As I turned the door knob and peeked outside, Shinobi looked at me with the biggest puppy eyes I had ever seen. Since when did dragons know about the puppy eye trick!?
This was cute, man. Way too cute. More cute than I, a generally stoic person, could handle. To add to the cuteness, its tiny stomach growled. I did a little frustration dance.
“Oh freakin’ fine. You can come along, I guess.”
It leapt into my open arms and rubbed its muzzle against my chest.
“Okay! Okay! But I need you to stay in my sweatshirt pocket, alright? No one can see you.”
I pointed down at my midriff double ended pockets. It looked a little concerned at first. I saw its eyes were glowing golden now and it looked quite content.
Shinobi stayed quiet throughout the car ride to the market nearby. Not bad for a baby dragon. I wondered if all baby dragons were like Shinobi. It felt so warm against my stomach.

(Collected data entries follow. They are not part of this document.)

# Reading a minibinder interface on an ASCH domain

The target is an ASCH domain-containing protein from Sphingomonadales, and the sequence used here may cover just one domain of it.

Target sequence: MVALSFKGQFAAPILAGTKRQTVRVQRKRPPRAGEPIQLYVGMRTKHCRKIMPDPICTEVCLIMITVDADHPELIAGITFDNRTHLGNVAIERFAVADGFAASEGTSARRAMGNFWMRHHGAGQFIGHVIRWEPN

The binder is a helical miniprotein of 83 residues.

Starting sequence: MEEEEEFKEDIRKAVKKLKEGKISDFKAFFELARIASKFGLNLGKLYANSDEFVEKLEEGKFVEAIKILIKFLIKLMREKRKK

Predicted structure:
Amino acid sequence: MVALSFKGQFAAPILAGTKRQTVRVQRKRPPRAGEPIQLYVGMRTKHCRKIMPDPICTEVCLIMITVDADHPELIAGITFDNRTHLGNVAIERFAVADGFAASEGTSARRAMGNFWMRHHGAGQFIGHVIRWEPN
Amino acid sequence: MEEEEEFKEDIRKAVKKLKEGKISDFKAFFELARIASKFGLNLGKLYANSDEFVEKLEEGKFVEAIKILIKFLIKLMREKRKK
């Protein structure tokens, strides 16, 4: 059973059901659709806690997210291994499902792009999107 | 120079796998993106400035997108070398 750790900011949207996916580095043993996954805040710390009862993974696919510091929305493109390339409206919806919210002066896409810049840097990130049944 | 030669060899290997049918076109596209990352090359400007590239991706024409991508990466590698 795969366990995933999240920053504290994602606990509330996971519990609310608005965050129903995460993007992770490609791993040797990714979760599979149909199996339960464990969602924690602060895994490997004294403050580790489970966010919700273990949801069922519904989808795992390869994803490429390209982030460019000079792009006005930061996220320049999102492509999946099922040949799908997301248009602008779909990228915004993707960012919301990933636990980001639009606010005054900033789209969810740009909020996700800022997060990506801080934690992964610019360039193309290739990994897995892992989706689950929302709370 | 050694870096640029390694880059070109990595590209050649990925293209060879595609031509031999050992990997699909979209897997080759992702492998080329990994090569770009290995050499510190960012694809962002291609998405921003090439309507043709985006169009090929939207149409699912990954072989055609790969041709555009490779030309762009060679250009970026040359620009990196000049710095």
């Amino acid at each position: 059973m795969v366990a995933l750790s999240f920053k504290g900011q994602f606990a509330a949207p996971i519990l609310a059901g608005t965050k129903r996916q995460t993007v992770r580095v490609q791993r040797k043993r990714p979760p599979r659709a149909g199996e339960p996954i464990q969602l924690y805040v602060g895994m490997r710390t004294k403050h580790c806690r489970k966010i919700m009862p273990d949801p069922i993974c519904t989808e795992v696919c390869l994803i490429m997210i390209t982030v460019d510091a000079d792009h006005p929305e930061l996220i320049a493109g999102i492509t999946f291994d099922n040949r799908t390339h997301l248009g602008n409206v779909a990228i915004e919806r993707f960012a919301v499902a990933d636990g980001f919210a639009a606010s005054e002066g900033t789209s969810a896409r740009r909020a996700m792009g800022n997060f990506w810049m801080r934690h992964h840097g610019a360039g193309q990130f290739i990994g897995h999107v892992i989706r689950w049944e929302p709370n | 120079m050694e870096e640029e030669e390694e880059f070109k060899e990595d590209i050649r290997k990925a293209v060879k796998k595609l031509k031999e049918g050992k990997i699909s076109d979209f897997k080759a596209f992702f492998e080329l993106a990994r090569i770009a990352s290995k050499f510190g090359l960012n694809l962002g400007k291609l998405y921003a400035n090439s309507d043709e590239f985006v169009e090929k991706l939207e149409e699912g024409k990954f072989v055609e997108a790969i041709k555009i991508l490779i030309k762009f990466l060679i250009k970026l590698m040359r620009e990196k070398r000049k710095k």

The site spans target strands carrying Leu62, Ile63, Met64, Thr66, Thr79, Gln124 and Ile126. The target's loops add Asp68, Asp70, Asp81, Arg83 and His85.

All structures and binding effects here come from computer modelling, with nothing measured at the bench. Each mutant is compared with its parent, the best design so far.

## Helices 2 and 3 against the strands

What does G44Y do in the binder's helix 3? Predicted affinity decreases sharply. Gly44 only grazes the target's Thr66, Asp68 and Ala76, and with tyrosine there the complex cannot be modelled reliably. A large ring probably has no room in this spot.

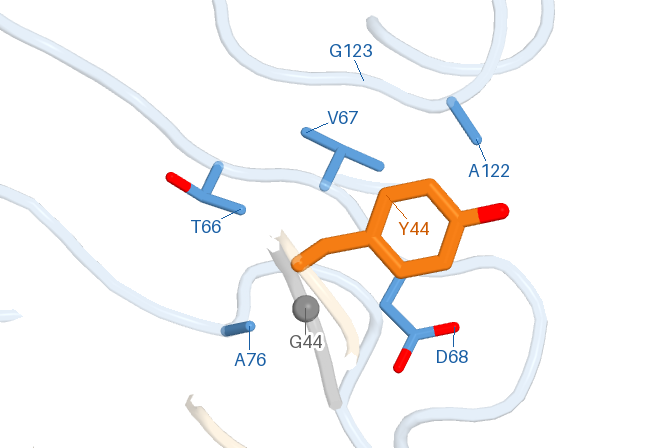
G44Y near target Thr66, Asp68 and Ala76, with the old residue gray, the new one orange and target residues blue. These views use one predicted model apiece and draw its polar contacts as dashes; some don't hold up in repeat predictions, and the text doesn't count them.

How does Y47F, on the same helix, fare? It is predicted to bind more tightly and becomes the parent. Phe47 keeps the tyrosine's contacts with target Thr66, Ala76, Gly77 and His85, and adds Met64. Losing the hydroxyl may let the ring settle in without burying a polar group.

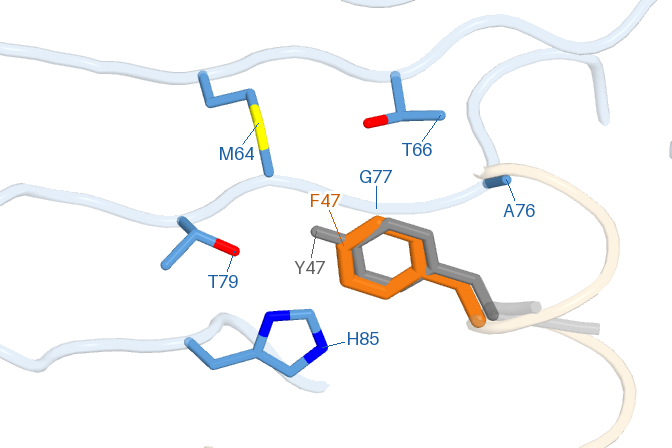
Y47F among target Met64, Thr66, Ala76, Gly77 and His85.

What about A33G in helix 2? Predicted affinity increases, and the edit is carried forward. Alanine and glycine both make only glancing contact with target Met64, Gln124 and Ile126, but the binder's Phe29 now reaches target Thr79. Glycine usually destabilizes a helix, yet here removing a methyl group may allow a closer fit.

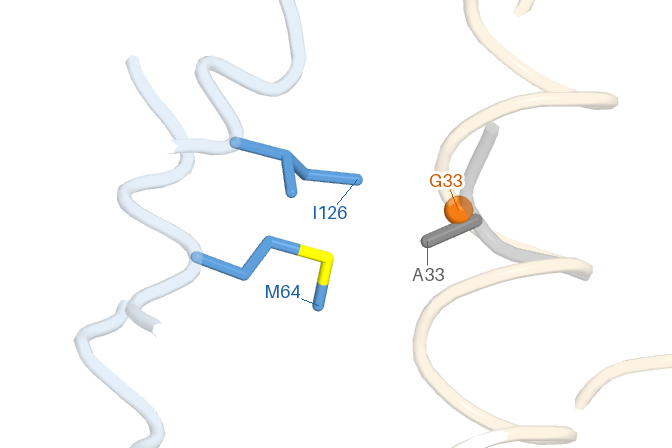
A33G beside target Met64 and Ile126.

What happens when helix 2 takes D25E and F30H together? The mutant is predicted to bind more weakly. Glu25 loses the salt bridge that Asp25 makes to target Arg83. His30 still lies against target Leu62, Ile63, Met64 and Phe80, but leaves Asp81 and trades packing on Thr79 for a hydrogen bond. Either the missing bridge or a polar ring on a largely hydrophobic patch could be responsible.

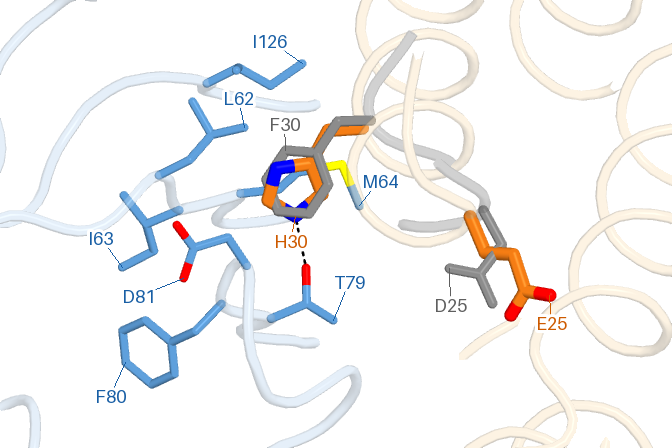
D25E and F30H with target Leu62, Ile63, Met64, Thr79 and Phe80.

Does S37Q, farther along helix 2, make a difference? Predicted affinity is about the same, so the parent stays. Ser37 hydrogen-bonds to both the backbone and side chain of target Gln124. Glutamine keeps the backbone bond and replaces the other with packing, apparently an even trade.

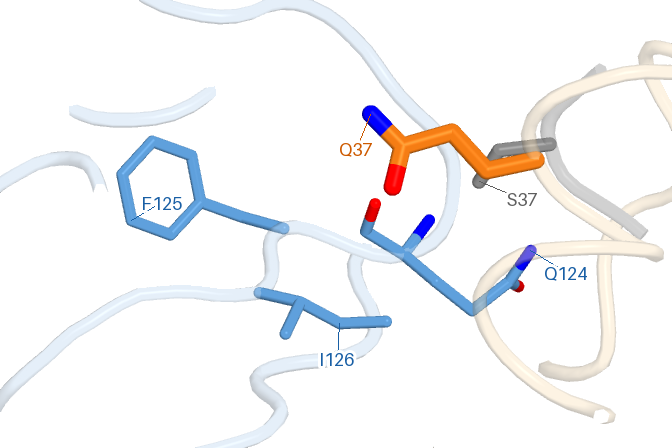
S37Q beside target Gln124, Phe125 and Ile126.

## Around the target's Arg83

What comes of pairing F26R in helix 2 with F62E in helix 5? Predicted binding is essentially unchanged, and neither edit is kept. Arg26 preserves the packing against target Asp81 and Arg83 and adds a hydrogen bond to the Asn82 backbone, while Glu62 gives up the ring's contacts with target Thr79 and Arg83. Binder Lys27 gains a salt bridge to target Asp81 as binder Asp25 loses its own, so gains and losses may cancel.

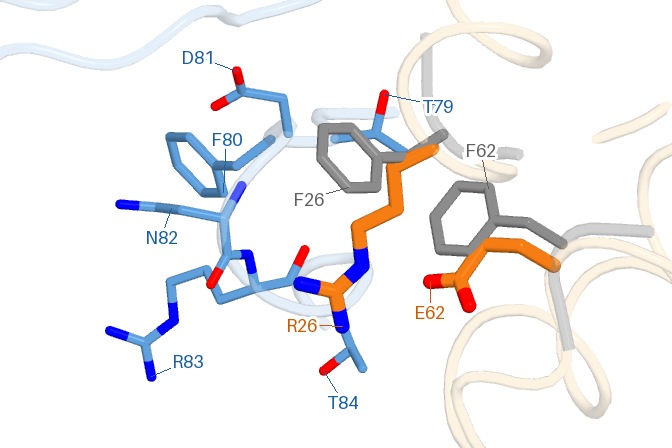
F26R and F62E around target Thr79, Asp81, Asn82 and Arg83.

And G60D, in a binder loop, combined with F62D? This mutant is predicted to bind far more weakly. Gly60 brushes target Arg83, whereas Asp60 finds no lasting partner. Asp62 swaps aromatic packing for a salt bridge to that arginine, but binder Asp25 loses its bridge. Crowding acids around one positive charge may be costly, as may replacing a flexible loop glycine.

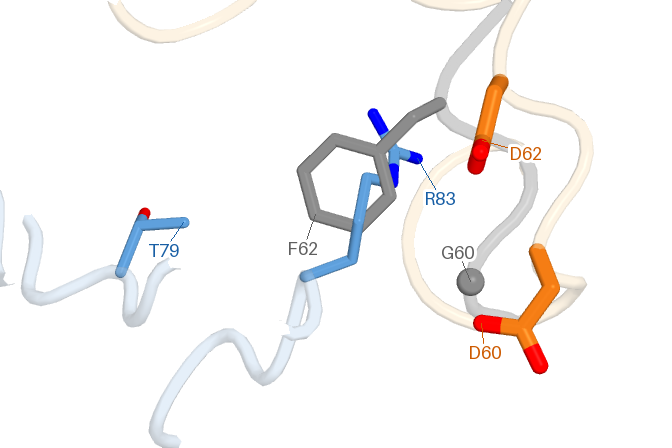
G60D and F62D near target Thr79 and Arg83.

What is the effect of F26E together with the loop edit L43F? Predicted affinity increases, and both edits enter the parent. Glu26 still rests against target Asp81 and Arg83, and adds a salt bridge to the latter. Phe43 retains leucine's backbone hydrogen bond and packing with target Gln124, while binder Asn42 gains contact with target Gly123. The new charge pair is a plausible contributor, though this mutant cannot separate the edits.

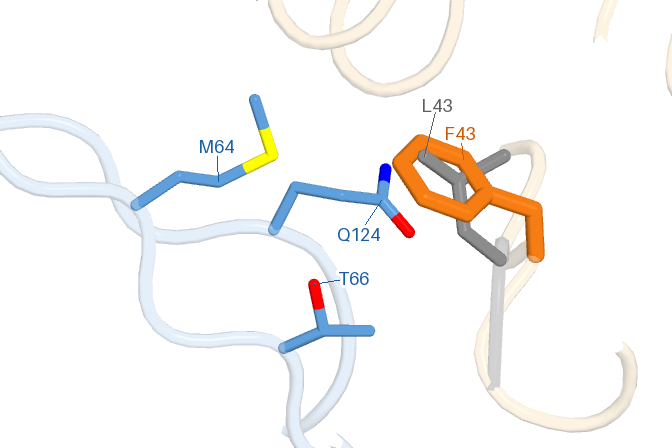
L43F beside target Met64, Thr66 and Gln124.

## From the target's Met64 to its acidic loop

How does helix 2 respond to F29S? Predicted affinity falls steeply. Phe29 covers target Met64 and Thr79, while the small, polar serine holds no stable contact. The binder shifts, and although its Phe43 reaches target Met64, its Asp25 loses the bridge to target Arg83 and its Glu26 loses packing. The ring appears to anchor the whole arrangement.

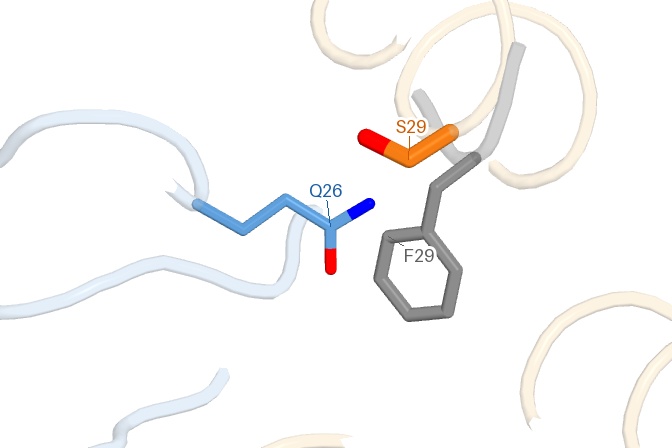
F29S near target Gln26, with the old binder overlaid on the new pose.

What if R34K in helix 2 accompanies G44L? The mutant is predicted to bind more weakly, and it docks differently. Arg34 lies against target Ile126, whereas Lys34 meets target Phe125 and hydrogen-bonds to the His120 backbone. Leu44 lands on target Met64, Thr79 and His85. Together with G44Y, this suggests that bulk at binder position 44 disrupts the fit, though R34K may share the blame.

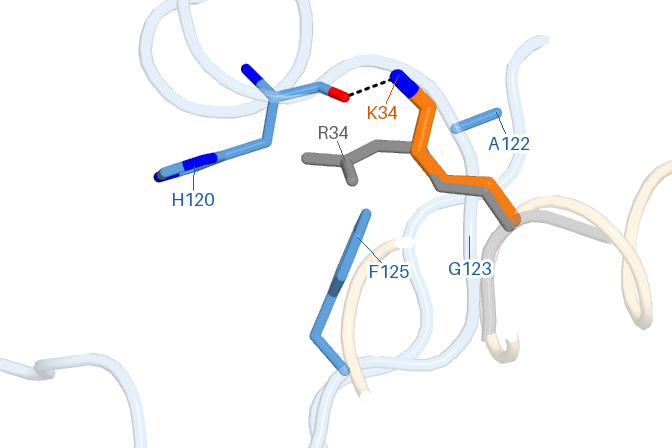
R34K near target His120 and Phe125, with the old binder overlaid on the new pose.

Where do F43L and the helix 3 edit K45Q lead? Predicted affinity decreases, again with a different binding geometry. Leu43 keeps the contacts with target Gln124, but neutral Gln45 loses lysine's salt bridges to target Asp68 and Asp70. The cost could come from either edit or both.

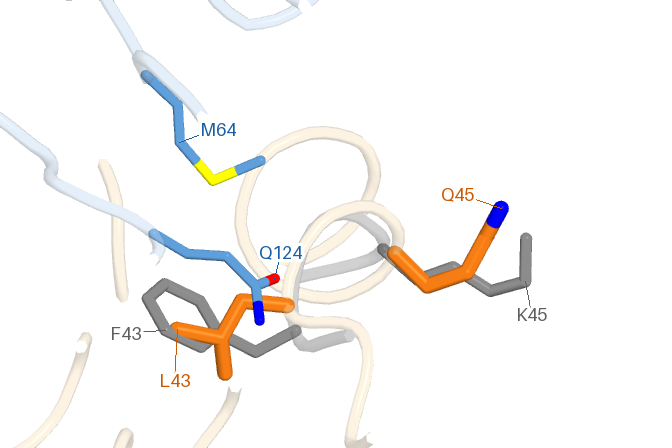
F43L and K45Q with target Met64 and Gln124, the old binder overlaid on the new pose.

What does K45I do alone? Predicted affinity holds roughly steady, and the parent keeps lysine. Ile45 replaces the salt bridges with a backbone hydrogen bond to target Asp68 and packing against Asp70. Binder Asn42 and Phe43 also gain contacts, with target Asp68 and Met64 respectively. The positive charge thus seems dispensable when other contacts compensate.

I walked through the vegetable racks, picking up some fresh cucumbers and peppers along with basic salad ingredients. I felt a little wiggle. The dragon in my pocket made a noise. I got a few funny looks. I looked back at the few who dared to make eye contact with me. I stared them down with my infamous death stare.
“Gesundheit. I know, I sneeze weird.”
I quickly then rushed out to the checkout counter.
Lunch was satisfying. As expected, Shinobi ate the salad happily on the cold, glass top of the breakfast table, and I ate mine across from it. I didn’t think dragons were one to like vegetables. Interesting.
Shinobi spent the rest of the day with me, comfily hanging out in my sweatshirt hoodie or on my lap as I took care of more work related things, read some books and watched a movie. Fun fact: dragons love rom-coms.
Dinner came and went, and by the time I realized it was night, Shinobi was fast asleep on my lap. I looked at this little creature of ancient lore and magic. A creature feared for its strength yet loved for its grace and archaic beauty.
“Guess we’re going to be family from now on, huh? My first fur baby and it’s a dragon,” I chuckled to myself.
As I carried Shinobi to bed with me, I couldn’t help but realize how different life was going to be for me from now on. A life with a dragon that arrived on my doorstep on a cold winter morning.